Data extract below:

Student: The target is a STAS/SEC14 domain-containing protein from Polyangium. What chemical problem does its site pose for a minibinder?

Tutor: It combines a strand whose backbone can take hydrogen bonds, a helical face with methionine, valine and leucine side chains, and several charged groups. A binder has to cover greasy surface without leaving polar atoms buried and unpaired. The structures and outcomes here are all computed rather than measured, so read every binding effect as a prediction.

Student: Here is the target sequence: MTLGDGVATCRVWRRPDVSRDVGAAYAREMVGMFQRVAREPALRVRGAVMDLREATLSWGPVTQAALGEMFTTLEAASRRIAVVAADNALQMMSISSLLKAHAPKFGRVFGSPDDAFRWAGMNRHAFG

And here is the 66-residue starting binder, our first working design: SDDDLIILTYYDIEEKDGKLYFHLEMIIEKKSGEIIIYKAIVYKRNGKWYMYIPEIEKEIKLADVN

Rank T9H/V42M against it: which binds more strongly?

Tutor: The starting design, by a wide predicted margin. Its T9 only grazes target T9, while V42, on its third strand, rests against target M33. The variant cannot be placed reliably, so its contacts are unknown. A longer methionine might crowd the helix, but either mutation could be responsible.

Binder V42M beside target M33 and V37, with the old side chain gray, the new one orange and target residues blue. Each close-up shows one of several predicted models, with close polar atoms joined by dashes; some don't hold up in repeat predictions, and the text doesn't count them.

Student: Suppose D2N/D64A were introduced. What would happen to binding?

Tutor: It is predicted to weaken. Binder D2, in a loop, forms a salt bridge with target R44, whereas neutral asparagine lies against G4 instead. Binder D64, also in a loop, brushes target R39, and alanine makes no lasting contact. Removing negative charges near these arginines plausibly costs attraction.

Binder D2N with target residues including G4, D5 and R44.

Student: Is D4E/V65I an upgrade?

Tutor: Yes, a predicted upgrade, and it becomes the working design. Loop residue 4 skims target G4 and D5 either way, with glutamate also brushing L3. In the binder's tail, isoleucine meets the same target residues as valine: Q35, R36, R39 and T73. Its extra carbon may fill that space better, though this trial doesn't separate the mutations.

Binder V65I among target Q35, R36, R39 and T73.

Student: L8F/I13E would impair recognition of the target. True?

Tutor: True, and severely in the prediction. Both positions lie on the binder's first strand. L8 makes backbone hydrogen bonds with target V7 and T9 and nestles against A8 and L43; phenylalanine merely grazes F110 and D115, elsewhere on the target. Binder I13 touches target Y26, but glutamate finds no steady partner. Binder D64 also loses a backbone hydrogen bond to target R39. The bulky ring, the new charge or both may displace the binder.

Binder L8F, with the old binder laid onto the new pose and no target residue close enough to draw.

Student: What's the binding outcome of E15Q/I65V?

End of Data extract.
Data extract below:

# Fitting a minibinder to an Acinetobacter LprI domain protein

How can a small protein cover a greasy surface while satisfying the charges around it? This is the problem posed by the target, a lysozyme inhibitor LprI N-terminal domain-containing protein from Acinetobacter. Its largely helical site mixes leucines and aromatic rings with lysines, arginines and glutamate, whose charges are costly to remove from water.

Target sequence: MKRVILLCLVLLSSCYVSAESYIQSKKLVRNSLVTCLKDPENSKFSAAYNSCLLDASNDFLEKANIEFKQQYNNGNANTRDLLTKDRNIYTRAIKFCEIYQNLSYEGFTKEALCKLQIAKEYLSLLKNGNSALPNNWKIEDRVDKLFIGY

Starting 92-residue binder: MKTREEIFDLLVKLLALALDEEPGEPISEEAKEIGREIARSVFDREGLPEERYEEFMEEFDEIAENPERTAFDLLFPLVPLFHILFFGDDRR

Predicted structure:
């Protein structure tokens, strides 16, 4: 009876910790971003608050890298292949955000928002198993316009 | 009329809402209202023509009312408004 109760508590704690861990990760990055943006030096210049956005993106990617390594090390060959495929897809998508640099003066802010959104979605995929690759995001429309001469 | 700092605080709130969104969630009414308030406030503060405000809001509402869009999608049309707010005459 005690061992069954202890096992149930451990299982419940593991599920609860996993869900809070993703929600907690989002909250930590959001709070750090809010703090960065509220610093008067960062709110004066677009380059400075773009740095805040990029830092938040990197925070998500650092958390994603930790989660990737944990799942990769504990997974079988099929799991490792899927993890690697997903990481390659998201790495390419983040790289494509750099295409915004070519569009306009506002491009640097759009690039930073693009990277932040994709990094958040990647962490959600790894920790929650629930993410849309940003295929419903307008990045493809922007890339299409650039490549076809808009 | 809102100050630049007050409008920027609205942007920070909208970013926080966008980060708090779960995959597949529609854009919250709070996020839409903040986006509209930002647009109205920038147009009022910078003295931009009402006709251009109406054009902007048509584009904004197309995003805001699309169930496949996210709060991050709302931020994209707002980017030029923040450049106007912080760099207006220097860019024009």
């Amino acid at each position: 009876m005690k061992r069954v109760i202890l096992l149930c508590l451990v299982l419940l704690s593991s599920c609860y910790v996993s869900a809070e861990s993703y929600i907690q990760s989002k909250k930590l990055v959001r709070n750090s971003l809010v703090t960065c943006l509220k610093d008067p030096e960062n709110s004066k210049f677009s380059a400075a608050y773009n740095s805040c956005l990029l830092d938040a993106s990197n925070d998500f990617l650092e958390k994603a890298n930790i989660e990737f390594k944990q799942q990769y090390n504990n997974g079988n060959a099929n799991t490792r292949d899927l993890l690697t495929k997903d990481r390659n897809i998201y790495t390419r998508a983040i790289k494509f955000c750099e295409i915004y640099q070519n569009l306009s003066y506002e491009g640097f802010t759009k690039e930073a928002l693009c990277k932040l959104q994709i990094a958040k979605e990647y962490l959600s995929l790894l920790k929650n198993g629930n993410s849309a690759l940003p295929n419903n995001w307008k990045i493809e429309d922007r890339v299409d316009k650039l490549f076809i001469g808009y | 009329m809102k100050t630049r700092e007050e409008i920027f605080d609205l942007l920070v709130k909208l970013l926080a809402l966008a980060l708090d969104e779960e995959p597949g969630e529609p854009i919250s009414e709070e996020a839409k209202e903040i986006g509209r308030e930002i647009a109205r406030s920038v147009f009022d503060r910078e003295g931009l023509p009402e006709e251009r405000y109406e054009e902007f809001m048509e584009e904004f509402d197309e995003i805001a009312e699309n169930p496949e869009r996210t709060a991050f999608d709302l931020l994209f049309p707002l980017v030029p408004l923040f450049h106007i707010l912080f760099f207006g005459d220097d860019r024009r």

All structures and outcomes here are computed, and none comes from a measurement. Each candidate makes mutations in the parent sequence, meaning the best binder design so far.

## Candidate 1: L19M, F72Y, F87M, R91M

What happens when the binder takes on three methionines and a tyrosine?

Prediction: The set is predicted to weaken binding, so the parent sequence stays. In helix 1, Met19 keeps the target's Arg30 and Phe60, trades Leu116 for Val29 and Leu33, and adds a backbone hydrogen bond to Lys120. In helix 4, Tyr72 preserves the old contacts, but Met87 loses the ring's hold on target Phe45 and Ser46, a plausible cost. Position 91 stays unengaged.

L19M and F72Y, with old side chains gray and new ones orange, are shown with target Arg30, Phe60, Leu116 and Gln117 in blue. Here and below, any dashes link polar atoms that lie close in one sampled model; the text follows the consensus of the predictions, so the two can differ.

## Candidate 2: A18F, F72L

End of Data extract.
Data extract below:

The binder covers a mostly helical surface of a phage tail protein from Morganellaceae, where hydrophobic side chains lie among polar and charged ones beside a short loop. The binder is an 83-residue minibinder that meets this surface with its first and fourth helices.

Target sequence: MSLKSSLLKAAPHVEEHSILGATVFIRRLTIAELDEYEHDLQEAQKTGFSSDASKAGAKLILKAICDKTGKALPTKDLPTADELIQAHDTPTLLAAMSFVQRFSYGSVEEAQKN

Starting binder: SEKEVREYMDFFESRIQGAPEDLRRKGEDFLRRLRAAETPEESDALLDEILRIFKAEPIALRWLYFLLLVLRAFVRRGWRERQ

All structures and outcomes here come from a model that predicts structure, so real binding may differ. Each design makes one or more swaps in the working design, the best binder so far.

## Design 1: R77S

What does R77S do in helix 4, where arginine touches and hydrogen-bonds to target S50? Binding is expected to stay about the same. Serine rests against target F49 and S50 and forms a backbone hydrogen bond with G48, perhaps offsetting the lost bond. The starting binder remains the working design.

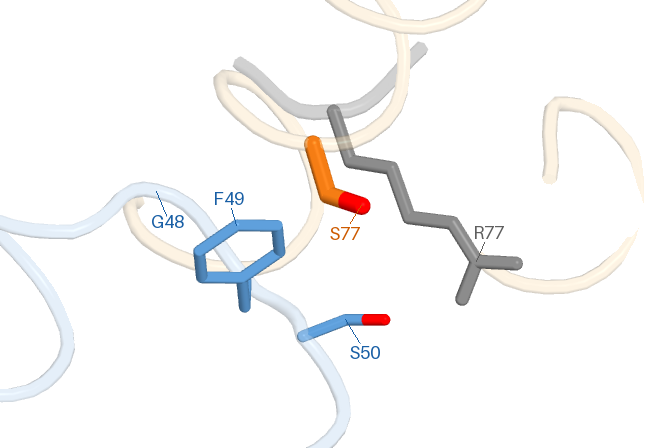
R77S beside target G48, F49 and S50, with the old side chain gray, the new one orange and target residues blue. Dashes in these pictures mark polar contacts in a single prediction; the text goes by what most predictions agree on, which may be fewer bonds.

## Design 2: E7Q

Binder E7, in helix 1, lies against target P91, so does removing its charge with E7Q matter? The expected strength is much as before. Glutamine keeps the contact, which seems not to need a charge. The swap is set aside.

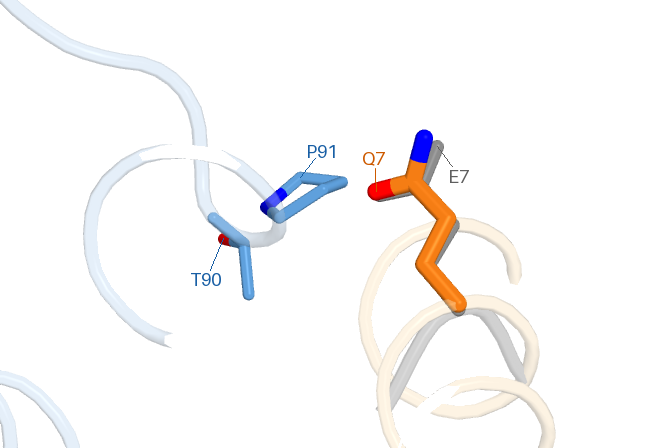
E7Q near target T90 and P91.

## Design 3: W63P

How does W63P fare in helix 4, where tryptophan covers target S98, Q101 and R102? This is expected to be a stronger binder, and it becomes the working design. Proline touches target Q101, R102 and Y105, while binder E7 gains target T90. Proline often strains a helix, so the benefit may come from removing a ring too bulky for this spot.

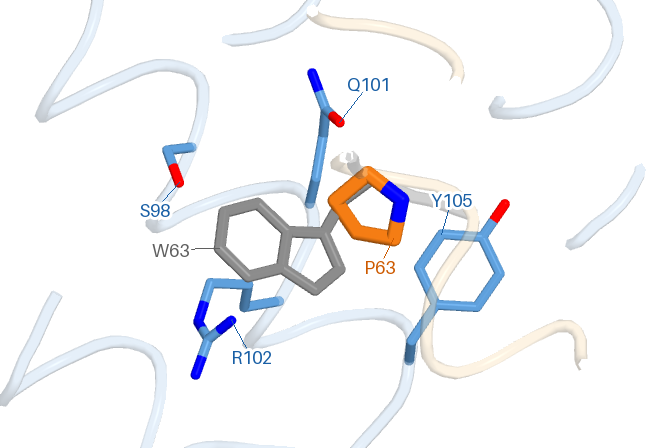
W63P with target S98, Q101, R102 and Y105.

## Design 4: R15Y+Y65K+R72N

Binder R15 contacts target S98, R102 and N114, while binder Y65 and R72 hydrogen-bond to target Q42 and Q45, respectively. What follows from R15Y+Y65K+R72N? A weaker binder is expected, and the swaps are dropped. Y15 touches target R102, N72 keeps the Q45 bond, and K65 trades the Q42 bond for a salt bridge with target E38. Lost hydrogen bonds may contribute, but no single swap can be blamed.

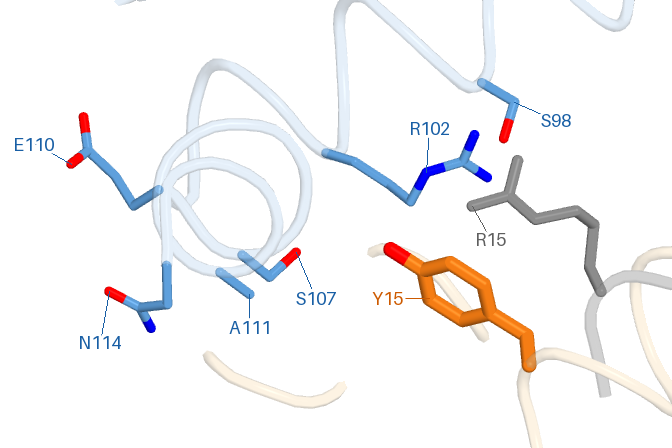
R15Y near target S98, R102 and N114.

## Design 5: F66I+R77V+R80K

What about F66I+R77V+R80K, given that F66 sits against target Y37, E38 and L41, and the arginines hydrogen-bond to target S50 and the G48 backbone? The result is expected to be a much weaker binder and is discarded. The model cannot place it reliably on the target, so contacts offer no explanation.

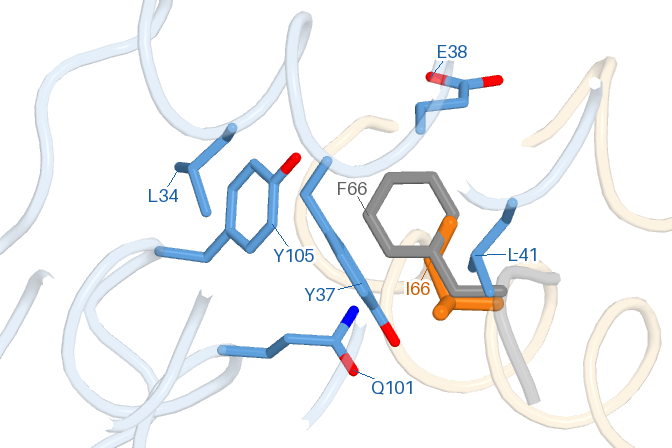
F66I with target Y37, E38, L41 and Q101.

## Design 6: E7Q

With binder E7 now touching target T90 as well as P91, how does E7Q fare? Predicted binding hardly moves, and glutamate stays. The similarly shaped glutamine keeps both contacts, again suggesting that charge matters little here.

End of Data extract.

## Work required:
Could you repeat exactly the lines in the listing above from the one with "Student: The target" down to the one with "Student: Is D4E/V65I an upgrade?"? Include both of those lines.

## Written solution:
Student: The target is a STAS/SEC14 domain-containing protein from Polyangium. What chemical problem does its site pose for a minibinder?

Tutor: It combines a strand whose backbone can take hydrogen bonds, a helical face with methionine, valine and leucine side chains, and several charged groups. A binder has to cover greasy surface without leaving polar atoms buried and unpaired. The structures and outcomes here are all computed rather than measured, so read every binding effect as a prediction.

Student: Here is the target sequence: MTLGDGVATCRVWRRPDVSRDVGAAYAREMVGMFQRVAREPALRVRGAVMDLREATLSWGPVTQAALGEMFTTLEAASRRIAVVAADNALQMMSISSLLKAHAPKFGRVFGSPDDAFRWAGMNRHAFG

And here is the 66-residue starting binder, our first working design: SDDDLIILTYYDIEEKDGKLYFHLEMIIEKKSGEIIIYKAIVYKRNGKWYMYIPEIEKEIKLADVN

Rank T9H/V42M against it: which binds more strongly?

Tutor: The starting design, by a wide predicted margin. Its T9 only grazes target T9, while V42, on its third strand, rests against target M33. The variant cannot be placed reliably, so its contacts are unknown. A longer methionine might crowd the helix, but either mutation could be responsible.

Binder V42M beside target M33 and V37, with the old side chain gray, the new one orange and target residues blue. Each close-up shows one of several predicted models, with close polar atoms joined by dashes; some don't hold up in repeat predictions, and the text doesn't count them.

Student: Suppose D2N/D64A were introduced. What would happen to binding?

Tutor: It is predicted to weaken. Binder D2, in a loop, forms a salt bridge with target R44, whereas neutral asparagine lies against G4 instead. Binder D64, also in a loop, brushes target R39, and alanine makes no lasting contact. Removing negative charges near these arginines plausibly costs attraction.

Binder D2N with target residues including G4, D5 and R44.

Student: Is D4E/V65I an upgrade?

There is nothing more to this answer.